> EXERCISE BRIEF: Where the records below show a line containing "It could not", start copying; end with the line containing "## 3. Phenylalanine", and copy it too.

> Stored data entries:
• • • • •
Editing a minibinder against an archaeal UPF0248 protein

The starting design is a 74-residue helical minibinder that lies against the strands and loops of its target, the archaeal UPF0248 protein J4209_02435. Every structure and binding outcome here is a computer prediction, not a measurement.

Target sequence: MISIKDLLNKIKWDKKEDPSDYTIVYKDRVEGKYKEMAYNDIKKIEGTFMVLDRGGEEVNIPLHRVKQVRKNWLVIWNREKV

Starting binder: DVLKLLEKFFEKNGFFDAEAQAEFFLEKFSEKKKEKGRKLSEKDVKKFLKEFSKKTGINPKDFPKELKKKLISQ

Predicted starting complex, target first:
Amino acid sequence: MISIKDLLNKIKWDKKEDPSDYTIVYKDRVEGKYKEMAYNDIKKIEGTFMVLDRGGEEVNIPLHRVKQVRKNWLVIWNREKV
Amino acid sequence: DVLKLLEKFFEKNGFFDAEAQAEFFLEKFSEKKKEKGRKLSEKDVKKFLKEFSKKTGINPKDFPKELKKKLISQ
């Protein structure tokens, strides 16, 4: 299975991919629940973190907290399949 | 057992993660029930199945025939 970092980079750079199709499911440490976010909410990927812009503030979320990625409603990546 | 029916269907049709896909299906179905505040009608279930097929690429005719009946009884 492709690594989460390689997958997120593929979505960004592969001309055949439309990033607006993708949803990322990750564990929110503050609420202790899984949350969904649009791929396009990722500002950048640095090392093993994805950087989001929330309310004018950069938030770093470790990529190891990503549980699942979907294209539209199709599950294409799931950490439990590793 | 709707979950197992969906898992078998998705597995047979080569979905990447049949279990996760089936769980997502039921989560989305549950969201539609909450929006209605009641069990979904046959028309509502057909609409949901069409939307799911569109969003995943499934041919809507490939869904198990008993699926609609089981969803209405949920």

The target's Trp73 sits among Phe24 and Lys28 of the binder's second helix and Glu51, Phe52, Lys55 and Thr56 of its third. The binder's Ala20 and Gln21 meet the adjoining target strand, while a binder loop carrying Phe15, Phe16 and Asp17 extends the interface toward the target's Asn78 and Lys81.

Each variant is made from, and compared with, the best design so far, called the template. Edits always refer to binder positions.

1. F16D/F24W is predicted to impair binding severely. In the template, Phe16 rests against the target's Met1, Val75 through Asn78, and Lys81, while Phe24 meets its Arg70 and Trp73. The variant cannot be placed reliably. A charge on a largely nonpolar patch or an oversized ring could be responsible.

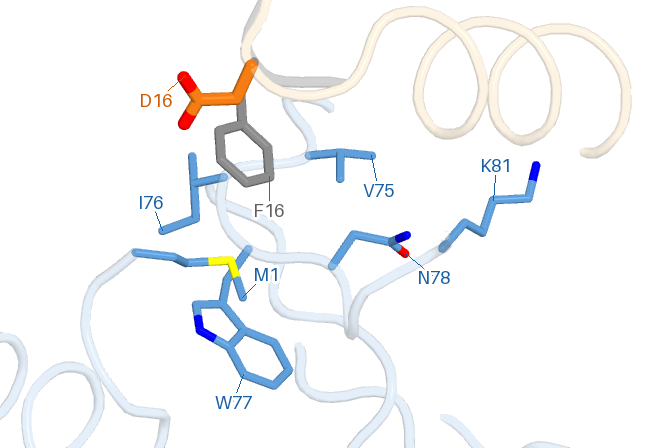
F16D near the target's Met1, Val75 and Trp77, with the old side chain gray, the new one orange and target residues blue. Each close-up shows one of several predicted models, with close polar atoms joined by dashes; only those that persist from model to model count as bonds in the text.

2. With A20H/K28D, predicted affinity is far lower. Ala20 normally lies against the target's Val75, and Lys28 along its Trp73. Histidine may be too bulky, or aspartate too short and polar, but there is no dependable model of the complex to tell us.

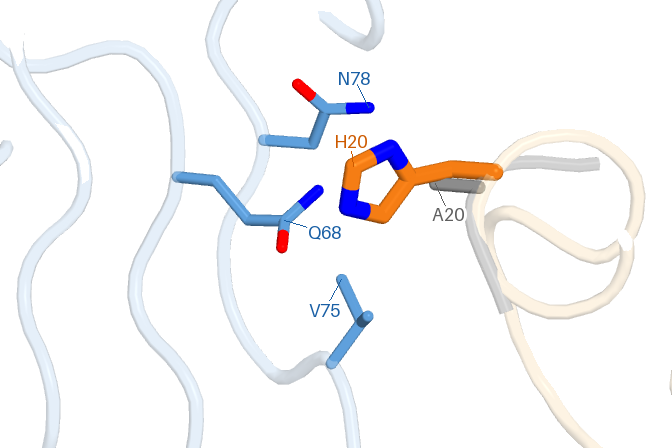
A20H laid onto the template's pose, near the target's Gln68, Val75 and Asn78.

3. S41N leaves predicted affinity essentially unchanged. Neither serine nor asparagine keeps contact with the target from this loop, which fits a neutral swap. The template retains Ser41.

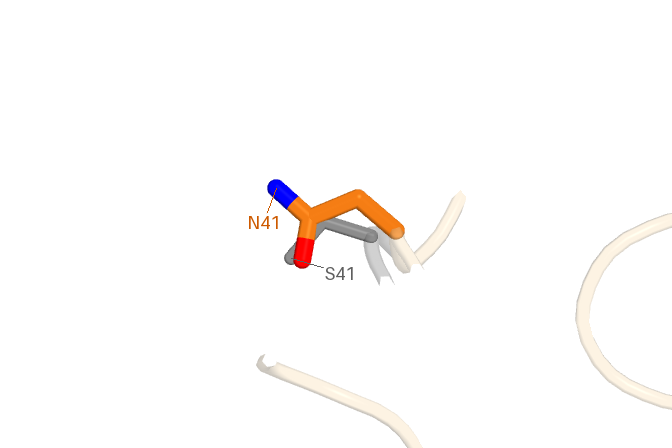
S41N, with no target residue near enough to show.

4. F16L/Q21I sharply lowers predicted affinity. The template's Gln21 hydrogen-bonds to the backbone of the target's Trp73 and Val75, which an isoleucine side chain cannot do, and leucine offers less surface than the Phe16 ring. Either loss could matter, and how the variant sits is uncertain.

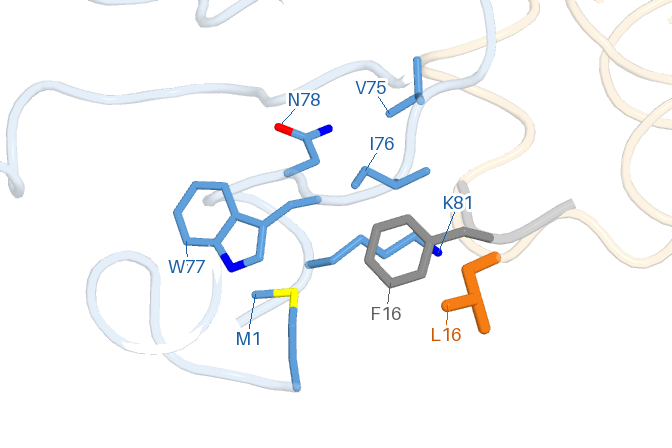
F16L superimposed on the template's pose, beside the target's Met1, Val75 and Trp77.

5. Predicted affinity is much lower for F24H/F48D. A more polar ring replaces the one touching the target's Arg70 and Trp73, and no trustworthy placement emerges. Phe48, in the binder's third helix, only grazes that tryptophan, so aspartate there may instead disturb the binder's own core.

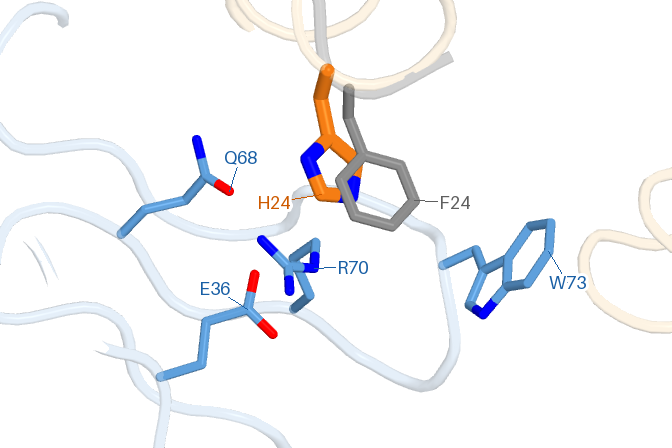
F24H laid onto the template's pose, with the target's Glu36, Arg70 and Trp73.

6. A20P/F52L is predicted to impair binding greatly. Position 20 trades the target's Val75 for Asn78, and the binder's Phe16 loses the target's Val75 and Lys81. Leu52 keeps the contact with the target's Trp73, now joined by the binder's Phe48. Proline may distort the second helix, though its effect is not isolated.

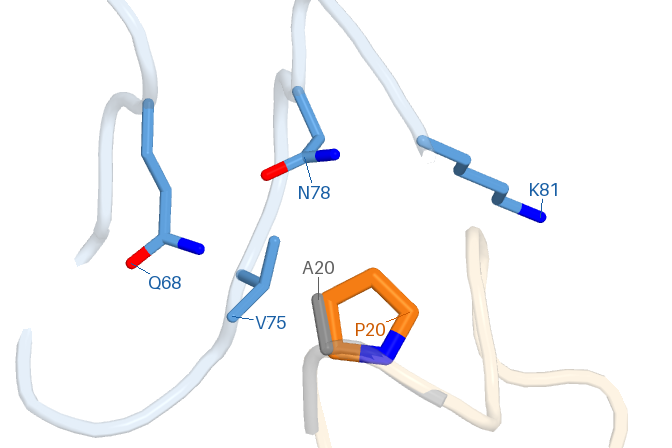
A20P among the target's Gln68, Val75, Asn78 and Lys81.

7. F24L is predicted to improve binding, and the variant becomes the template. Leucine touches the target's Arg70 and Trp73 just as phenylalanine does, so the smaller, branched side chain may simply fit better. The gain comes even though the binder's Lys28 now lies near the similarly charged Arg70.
• • • • •
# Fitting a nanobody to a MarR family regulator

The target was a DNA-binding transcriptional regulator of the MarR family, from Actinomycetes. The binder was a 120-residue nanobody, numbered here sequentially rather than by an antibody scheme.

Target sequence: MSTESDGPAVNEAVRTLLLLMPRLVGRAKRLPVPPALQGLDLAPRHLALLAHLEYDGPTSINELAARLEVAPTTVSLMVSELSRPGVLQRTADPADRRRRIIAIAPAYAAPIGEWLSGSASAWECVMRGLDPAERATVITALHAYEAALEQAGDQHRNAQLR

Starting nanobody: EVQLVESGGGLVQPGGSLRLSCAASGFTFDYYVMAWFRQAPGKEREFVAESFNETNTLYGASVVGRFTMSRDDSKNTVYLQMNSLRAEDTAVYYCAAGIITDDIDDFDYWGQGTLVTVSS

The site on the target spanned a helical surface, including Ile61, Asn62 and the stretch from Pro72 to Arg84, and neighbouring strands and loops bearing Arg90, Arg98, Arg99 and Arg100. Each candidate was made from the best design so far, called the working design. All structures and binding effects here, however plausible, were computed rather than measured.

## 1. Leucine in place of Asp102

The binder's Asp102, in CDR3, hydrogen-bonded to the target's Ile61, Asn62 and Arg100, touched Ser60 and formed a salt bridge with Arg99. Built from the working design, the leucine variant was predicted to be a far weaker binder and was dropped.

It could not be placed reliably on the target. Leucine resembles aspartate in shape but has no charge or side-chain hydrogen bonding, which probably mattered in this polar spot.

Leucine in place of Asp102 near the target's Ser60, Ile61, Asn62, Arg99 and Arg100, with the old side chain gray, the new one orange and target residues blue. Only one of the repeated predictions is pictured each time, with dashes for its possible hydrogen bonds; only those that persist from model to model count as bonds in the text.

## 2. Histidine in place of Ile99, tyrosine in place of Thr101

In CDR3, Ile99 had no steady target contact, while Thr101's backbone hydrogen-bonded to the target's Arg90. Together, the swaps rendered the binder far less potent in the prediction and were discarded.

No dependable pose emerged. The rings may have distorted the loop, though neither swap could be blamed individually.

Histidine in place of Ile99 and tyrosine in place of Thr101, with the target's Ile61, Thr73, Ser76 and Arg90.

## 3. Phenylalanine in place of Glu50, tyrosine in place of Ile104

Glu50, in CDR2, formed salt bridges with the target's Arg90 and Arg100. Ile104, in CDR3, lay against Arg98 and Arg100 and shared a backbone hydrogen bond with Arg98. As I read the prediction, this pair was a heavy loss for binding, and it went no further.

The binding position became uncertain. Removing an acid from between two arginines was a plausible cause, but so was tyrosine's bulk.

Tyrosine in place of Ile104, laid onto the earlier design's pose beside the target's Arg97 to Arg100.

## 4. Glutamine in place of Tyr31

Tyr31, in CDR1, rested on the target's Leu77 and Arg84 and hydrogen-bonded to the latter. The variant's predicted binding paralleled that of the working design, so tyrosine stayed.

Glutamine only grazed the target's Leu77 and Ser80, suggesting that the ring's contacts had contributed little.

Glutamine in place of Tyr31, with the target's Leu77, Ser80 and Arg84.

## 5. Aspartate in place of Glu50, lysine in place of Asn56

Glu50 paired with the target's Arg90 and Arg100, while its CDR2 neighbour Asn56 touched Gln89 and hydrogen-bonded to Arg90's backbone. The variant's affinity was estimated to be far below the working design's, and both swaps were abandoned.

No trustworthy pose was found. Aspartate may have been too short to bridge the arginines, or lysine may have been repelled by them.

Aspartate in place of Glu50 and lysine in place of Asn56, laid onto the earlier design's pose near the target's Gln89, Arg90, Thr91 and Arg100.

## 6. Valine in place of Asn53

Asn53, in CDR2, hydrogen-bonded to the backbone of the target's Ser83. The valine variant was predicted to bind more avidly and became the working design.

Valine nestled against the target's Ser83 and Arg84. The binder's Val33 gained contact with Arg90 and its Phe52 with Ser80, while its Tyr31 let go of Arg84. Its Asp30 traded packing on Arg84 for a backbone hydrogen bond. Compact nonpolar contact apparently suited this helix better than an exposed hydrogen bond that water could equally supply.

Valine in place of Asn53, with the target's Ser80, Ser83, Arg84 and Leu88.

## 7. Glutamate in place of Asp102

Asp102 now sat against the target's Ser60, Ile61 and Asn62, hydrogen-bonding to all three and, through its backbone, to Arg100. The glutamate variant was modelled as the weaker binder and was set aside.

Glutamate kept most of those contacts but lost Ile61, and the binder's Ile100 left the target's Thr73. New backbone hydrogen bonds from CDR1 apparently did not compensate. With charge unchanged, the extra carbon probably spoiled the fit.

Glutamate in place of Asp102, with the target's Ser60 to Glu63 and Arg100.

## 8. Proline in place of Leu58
• • • • •
> EXERCISE OUTPUT:
It could not be placed reliably on the target. Leucine resembles aspartate in shape but has no charge or side-chain hydrogen bonding, which probably mattered in this polar spot.

Leucine in place of Asp102 near the target's Ser60, Ile61, Asn62, Arg99 and Arg100, with the old side chain gray, the new one orange and target residues blue. Only one of the repeated predictions is pictured each time, with dashes for its possible hydrogen bonds; only those that persist from model to model count as bonds in the text.

## 2. Histidine in place of Ile99, tyrosine in place of Thr101

In CDR3, Ile99 had no steady target contact, while Thr101's backbone hydrogen-bonded to the target's Arg90. Together, the swaps rendered the binder far less potent in the prediction and were discarded.

No dependable pose emerged. The rings may have distorted the loop, though neither swap could be blamed individually.

Histidine in place of Ile99 and tyrosine in place of Thr101, with the target's Ile61, Thr73, Ser76 and Arg90.

## 3. Phenylalanine in place of Glu50, tyrosine in place of Ile104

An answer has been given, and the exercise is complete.